Exercise details: Copy exactly the lines from the start of the data below through the one that carries "The target is", and only those.

(Stored data)
==*==
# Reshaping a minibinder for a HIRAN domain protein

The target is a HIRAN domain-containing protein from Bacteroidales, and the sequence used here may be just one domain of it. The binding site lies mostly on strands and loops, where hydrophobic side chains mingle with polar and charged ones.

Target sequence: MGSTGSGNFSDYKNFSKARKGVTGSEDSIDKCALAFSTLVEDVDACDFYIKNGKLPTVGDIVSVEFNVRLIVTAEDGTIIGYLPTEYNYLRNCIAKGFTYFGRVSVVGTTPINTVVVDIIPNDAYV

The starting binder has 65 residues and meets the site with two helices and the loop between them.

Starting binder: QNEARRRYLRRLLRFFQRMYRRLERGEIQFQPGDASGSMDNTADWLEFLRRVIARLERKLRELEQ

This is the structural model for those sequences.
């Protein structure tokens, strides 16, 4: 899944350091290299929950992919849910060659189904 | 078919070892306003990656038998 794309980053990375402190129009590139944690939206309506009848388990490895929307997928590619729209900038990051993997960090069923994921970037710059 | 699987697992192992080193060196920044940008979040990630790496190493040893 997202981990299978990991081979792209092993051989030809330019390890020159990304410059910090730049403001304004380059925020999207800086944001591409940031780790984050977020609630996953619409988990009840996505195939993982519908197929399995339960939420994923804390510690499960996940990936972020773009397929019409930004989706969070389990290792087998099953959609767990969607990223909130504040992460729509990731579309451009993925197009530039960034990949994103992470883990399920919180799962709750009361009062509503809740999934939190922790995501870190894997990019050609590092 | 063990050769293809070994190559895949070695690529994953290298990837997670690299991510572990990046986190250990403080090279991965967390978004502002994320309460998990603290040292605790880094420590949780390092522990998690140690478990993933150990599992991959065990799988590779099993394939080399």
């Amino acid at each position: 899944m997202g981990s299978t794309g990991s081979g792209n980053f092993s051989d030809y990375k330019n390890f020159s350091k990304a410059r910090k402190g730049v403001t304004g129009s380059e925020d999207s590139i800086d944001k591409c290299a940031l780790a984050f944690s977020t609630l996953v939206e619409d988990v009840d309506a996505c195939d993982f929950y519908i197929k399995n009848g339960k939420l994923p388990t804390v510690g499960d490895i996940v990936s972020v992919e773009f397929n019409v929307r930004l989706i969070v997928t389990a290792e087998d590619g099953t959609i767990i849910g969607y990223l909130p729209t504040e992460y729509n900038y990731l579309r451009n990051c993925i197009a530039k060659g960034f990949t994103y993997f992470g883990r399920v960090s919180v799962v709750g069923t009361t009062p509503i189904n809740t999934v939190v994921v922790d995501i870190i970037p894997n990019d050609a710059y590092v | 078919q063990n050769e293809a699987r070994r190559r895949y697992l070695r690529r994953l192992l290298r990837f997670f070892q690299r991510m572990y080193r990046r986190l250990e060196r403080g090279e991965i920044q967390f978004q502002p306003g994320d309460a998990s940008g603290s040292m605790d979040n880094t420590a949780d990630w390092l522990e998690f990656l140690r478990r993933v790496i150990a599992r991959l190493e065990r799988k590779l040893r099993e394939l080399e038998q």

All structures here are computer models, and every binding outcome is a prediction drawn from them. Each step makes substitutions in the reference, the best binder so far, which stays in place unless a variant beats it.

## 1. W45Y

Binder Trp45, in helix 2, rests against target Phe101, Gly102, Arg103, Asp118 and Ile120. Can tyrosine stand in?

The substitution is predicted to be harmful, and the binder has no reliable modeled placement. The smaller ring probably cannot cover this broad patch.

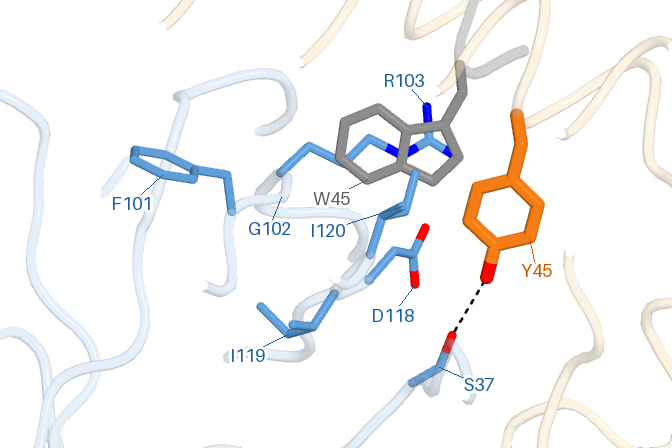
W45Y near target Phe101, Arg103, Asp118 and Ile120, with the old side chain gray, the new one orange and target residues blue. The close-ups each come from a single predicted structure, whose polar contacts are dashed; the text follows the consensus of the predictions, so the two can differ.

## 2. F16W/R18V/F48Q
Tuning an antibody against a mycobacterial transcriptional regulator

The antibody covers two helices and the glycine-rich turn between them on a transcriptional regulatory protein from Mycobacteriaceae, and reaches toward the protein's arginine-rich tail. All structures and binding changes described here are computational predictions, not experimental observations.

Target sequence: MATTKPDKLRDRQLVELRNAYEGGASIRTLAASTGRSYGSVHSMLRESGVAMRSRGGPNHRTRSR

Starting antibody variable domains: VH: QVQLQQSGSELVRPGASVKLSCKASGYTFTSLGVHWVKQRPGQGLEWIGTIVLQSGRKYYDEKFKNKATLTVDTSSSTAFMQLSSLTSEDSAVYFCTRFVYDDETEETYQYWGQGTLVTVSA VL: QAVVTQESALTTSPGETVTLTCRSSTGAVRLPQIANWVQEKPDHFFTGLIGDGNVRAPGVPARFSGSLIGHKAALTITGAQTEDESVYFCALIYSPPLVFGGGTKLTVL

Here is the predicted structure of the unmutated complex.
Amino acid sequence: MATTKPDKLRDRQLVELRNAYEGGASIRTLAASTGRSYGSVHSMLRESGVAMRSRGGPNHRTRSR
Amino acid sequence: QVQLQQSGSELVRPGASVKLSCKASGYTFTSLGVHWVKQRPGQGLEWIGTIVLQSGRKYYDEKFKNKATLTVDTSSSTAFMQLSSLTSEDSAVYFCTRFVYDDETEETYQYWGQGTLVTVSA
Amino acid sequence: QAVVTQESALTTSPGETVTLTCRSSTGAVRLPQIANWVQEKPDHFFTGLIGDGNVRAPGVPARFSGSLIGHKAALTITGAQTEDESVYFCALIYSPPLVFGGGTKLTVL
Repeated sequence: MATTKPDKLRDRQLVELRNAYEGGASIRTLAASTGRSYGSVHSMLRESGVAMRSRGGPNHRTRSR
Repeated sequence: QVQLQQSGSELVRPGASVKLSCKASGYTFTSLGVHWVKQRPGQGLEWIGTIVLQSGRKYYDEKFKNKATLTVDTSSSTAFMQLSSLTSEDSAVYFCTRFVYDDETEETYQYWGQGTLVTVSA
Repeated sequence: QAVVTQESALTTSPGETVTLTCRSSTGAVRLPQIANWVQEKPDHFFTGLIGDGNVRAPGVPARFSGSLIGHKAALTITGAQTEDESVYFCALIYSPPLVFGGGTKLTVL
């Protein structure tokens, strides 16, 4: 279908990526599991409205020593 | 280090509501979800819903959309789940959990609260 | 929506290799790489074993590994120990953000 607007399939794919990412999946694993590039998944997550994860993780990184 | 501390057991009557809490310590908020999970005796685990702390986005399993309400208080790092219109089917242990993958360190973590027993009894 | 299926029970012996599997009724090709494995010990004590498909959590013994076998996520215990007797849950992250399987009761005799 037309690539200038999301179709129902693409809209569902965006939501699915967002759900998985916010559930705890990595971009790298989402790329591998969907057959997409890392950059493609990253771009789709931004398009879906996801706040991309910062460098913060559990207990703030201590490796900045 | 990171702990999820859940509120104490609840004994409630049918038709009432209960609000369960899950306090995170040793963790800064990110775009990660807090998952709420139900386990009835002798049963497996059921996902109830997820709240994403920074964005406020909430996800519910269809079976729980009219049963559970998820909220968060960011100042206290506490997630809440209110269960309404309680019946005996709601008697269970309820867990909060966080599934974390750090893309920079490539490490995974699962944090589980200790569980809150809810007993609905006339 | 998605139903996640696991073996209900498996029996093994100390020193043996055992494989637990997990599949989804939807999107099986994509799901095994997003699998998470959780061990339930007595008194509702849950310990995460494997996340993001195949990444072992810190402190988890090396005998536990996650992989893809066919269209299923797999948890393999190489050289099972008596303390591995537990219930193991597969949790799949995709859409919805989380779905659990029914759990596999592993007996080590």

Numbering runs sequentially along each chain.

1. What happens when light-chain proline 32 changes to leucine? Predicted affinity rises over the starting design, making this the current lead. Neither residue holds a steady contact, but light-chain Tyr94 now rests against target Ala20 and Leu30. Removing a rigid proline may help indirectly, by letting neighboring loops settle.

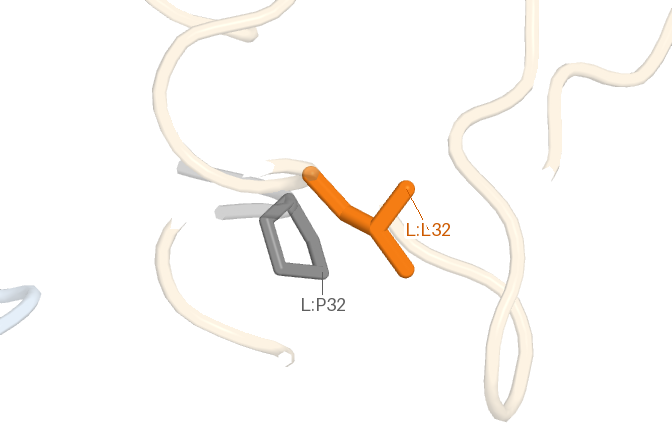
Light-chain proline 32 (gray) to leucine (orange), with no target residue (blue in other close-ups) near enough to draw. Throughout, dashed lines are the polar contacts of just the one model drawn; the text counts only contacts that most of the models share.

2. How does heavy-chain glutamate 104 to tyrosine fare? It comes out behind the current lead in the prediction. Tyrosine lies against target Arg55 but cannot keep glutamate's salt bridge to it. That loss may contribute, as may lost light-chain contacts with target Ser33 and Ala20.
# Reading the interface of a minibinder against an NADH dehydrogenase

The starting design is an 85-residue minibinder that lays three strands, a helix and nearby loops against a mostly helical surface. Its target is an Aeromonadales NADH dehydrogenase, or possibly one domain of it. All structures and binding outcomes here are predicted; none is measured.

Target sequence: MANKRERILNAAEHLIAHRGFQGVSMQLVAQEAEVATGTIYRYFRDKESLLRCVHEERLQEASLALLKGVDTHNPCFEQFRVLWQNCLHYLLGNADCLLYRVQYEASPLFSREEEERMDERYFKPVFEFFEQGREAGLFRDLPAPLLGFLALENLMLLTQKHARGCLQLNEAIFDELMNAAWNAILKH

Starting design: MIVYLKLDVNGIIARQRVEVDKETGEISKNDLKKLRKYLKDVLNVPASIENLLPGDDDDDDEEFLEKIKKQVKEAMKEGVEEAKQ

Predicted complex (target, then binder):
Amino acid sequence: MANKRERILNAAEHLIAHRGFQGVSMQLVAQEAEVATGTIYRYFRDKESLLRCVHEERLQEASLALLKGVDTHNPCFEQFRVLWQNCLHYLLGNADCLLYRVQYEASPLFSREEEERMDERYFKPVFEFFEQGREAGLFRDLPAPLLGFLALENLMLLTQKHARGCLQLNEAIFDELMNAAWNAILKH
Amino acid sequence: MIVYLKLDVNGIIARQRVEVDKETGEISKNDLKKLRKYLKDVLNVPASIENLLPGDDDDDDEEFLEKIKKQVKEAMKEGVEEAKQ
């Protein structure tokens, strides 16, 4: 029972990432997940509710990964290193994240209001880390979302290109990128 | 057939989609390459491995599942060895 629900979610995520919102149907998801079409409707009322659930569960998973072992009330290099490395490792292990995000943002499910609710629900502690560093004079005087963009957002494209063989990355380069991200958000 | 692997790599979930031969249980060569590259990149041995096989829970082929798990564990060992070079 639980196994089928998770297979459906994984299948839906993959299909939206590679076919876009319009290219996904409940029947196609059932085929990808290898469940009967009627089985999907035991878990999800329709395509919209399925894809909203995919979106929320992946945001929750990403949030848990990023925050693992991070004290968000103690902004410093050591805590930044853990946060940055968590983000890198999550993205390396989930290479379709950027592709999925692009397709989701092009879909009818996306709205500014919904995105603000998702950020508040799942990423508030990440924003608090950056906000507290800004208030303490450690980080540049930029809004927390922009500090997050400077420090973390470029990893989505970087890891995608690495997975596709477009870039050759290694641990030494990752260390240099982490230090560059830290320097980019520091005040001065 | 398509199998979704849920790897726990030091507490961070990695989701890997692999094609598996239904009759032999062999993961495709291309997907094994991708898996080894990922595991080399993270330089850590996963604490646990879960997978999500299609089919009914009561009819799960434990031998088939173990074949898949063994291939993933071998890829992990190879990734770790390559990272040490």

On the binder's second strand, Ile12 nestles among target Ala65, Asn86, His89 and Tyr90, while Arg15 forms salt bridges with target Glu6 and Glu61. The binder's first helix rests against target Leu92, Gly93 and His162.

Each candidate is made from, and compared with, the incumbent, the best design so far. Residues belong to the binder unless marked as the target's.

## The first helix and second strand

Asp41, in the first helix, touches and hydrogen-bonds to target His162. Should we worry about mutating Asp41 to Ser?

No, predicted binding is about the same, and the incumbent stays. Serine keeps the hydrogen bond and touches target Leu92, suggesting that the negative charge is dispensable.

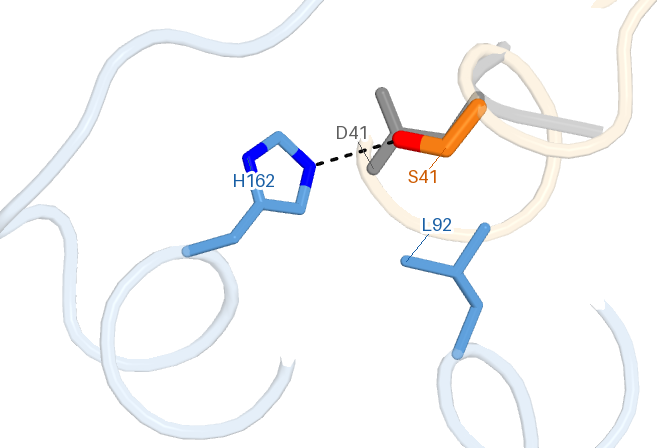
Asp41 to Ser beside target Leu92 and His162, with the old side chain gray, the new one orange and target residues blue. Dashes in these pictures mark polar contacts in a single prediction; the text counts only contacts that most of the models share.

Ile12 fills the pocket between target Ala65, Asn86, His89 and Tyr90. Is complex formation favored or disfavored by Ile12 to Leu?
==*==
Your solution:
# Reshaping a minibinder for a HIRAN domain protein

The target is a HIRAN domain-containing protein from Bacteroidales, and the sequence used here may be just one domain of it. The binding site lies mostly on strands and loops, where hydrophobic side chains mingle with polar and charged ones.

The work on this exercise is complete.